[DATA — start]
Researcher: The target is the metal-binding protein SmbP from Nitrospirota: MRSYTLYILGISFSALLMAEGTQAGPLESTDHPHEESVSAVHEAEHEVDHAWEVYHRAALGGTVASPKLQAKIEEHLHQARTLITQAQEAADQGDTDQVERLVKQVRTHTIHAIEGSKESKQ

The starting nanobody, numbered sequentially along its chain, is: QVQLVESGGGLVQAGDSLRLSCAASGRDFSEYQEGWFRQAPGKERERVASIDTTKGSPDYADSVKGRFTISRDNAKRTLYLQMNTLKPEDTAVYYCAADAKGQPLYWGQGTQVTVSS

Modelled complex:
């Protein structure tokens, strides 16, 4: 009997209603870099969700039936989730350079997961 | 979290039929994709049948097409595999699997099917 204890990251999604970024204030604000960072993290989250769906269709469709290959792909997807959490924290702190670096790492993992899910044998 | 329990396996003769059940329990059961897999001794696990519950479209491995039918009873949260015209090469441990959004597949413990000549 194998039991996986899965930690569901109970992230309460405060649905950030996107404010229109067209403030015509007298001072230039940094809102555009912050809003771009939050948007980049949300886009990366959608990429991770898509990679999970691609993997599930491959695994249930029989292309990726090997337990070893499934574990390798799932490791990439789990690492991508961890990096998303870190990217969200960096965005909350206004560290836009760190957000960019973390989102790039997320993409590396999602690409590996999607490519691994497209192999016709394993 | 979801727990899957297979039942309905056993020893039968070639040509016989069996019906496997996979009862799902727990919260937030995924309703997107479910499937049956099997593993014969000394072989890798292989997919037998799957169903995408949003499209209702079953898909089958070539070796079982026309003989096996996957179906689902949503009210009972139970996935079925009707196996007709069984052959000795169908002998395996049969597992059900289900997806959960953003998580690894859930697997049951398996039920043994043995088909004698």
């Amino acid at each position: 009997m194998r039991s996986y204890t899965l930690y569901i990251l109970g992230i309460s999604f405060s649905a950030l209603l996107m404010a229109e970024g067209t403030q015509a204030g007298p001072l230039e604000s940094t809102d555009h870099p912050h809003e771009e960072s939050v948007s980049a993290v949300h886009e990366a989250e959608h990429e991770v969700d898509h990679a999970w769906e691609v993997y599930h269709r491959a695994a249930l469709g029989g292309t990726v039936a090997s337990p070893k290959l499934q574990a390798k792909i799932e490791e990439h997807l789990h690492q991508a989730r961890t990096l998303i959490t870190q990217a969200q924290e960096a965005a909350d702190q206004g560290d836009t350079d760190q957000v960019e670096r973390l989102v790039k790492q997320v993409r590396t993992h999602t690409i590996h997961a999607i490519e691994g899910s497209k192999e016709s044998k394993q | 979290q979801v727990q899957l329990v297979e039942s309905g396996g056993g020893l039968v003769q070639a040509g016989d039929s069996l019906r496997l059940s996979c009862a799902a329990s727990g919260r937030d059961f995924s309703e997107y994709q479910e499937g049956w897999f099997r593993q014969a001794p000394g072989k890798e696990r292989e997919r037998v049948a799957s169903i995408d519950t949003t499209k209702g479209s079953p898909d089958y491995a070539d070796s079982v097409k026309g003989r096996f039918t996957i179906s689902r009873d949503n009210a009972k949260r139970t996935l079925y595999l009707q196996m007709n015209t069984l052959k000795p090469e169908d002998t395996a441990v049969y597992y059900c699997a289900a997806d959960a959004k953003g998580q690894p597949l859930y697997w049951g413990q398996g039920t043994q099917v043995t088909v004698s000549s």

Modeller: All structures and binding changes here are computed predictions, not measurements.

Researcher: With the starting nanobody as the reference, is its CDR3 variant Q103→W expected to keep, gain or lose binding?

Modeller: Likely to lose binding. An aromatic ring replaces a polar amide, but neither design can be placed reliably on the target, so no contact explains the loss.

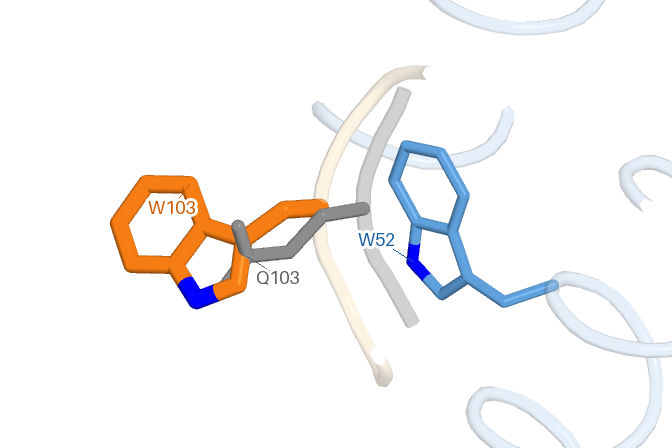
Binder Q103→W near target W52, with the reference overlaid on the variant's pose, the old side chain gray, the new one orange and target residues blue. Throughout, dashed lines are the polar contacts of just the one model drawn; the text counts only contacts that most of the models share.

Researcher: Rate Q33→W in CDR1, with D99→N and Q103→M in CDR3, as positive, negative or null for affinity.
[DATA — finish]
__TASK PROMPT__
Can you quote exactly the lines from the one containing "Binder Q103→W near" through the last line of the records above, and nothing else?

__WRITTEN RESPONSE__
Binder Q103→W near target W52, with the reference overlaid on the variant's pose, the old side chain gray, the new one orange and target residues blue. Throughout, dashed lines are the polar contacts of just the one model drawn; the text counts only contacts that most of the models share.

Researcher: Rate Q33→W in CDR1, with D99→N and Q103→M in CDR3, as positive, negative or null for affinity.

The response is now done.